| Assignment |
Gather each line of the entries below that includes "minibinder".

--- Dataset entries Enclosed Below ---

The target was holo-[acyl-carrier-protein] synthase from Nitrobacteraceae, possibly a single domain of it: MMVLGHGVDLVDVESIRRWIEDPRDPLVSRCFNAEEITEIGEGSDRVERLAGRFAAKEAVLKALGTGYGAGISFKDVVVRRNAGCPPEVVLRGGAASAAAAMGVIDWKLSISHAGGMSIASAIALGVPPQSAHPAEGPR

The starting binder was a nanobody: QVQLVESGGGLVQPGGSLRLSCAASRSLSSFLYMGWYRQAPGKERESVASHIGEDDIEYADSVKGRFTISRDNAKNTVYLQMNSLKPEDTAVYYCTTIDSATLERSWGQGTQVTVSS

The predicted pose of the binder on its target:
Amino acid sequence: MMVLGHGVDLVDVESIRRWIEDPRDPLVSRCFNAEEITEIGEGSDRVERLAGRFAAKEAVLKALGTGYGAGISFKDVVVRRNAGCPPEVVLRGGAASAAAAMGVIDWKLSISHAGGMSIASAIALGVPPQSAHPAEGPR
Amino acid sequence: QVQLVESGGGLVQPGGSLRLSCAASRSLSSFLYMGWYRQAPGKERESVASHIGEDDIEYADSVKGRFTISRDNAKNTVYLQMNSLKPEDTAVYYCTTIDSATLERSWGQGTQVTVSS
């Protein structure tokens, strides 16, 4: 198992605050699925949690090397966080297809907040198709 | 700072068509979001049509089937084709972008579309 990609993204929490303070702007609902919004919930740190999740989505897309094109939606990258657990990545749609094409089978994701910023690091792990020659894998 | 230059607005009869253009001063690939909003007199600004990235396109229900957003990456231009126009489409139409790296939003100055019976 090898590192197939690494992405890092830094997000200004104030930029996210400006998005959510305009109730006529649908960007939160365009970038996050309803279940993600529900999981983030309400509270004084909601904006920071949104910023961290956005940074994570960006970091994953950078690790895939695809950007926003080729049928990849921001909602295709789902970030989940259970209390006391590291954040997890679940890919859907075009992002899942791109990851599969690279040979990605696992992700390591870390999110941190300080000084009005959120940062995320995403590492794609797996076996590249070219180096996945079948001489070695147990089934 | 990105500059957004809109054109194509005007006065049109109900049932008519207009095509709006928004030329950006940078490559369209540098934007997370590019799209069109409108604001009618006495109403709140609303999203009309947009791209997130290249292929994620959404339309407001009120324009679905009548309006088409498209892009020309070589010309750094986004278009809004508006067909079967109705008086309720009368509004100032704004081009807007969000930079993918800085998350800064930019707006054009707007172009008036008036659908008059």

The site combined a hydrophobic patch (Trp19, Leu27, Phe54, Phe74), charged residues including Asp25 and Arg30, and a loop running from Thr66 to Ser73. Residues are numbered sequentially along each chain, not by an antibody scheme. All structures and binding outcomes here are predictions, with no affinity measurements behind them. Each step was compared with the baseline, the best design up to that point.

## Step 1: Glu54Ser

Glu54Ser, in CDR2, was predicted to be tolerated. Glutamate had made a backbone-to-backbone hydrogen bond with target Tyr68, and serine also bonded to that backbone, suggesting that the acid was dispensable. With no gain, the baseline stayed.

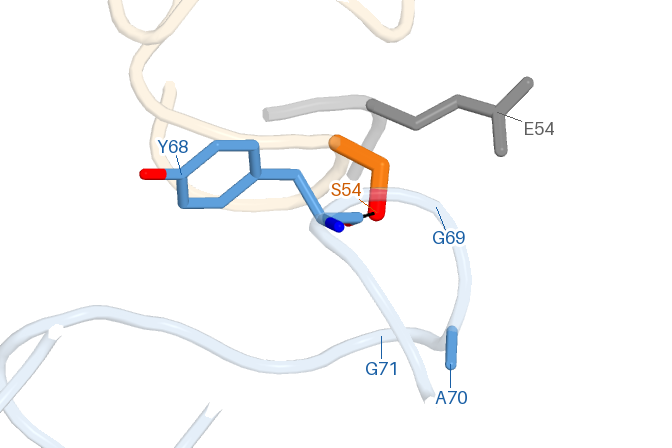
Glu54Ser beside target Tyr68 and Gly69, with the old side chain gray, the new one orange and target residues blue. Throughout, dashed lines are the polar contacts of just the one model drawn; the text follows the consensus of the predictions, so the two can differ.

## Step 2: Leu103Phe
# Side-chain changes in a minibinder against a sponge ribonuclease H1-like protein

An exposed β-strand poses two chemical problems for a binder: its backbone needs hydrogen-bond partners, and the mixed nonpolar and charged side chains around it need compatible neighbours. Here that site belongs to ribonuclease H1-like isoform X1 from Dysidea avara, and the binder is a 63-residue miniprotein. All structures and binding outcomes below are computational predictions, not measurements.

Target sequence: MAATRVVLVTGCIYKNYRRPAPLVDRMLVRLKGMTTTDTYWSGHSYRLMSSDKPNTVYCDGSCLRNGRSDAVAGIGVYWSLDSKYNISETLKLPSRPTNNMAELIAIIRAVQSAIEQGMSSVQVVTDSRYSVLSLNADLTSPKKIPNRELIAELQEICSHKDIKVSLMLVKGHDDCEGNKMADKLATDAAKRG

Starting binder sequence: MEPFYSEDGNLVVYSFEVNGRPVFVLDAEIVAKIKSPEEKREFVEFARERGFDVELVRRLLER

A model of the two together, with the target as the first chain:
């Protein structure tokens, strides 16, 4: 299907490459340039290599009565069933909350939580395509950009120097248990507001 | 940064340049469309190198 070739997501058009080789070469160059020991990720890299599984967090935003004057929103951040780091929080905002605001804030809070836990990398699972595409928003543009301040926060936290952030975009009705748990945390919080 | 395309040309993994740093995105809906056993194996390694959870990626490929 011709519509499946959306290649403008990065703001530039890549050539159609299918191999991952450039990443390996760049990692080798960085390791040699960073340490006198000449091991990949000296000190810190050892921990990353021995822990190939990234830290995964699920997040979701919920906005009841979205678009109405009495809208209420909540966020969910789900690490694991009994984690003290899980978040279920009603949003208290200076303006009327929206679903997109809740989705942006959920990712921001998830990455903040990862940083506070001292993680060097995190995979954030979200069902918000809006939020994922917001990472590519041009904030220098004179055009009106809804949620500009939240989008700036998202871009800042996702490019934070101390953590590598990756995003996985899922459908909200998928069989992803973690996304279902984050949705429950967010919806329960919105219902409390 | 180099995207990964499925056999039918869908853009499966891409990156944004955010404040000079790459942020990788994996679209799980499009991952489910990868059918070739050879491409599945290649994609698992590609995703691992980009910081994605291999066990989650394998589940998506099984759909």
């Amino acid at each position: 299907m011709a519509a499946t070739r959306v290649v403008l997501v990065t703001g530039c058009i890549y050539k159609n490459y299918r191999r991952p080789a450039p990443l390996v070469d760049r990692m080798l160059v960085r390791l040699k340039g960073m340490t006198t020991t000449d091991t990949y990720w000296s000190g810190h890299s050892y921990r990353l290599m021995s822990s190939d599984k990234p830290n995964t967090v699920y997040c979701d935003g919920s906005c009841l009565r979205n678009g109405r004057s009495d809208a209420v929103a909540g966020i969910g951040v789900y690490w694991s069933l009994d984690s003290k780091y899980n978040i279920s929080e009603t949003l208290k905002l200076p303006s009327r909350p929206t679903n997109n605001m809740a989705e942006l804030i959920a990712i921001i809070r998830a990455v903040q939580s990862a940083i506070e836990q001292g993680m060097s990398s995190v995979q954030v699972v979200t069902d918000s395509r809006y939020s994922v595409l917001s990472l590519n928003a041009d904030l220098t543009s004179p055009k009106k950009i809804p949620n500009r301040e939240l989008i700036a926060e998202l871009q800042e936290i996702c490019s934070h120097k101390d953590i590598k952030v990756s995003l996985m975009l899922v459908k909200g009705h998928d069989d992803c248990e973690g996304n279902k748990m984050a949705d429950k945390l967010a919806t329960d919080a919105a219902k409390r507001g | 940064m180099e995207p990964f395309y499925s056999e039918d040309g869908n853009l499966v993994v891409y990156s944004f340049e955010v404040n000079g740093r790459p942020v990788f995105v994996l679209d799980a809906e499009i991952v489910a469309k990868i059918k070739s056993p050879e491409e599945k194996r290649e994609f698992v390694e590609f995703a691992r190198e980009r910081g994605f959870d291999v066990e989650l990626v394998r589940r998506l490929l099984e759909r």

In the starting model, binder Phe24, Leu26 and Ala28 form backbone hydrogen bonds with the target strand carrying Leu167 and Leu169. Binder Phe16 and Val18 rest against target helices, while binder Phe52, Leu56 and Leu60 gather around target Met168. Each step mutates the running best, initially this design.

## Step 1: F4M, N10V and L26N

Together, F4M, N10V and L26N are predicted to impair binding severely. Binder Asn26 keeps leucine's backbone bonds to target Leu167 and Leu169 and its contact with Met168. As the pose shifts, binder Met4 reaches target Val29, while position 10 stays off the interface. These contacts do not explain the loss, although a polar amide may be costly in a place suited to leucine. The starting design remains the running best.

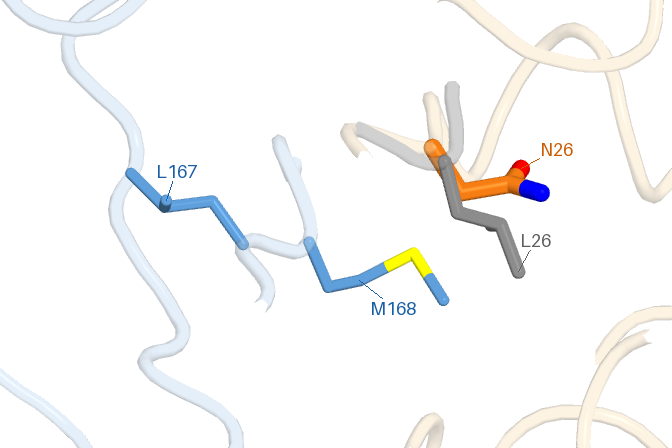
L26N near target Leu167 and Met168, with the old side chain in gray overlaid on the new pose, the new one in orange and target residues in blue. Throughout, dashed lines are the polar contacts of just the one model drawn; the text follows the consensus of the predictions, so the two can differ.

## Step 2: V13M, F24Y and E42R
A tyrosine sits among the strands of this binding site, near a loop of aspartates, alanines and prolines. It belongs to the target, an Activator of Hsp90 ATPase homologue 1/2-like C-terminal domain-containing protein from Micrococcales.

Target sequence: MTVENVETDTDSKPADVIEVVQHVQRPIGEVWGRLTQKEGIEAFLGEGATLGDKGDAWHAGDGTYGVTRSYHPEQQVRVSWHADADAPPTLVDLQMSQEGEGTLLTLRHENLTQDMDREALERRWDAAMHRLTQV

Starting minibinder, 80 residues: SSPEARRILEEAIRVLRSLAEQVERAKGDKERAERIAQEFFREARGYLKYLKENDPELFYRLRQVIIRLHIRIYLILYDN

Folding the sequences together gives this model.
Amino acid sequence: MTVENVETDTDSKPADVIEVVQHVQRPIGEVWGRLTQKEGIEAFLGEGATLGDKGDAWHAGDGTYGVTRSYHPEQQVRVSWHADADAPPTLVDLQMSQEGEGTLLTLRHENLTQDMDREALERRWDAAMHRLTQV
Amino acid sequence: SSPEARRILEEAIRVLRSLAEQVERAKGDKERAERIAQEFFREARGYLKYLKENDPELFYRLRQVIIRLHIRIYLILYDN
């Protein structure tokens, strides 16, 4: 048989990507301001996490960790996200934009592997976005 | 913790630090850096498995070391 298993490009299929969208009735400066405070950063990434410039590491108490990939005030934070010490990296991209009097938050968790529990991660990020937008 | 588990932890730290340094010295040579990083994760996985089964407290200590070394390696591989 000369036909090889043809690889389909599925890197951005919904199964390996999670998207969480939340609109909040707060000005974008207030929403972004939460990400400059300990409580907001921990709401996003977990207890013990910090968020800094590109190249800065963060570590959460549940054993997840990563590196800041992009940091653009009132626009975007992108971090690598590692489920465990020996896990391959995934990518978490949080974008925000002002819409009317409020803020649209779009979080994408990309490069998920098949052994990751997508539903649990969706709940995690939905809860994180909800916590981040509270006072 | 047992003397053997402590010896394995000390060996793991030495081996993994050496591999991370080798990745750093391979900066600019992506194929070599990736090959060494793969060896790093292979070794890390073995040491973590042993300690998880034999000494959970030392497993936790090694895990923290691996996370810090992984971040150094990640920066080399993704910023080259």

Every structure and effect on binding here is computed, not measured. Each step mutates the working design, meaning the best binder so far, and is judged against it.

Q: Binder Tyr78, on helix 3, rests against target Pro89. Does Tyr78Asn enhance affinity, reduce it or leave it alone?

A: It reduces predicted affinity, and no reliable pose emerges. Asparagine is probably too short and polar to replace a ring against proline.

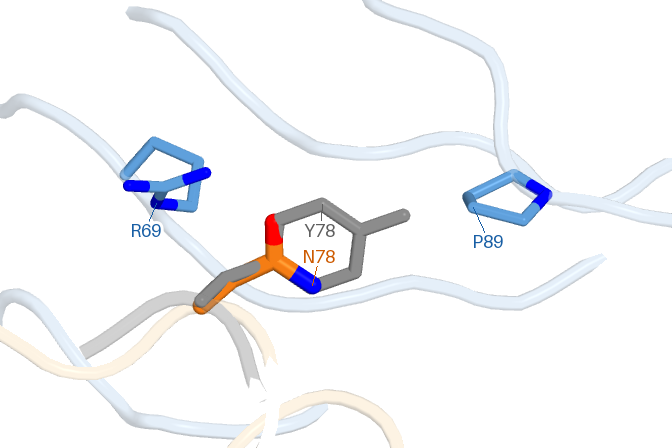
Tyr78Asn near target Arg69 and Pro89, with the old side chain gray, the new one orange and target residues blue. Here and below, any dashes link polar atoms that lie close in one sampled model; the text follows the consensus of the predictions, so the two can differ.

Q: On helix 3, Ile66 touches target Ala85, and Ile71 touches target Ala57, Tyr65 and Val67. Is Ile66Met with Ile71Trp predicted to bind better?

--- End of Enclosed Dataset entries ---

| Answer to this task |
# Side-chain changes in a minibinder against a sponge ribonuclease H1-like protein
Starting minibinder, 80 residues: SSPEARRILEEAIRVLRSLAEQVERAKGDKERAERIAQEFFREARGYLKYLKENDPELFYRLRQVIIRLHIRIYLILYDN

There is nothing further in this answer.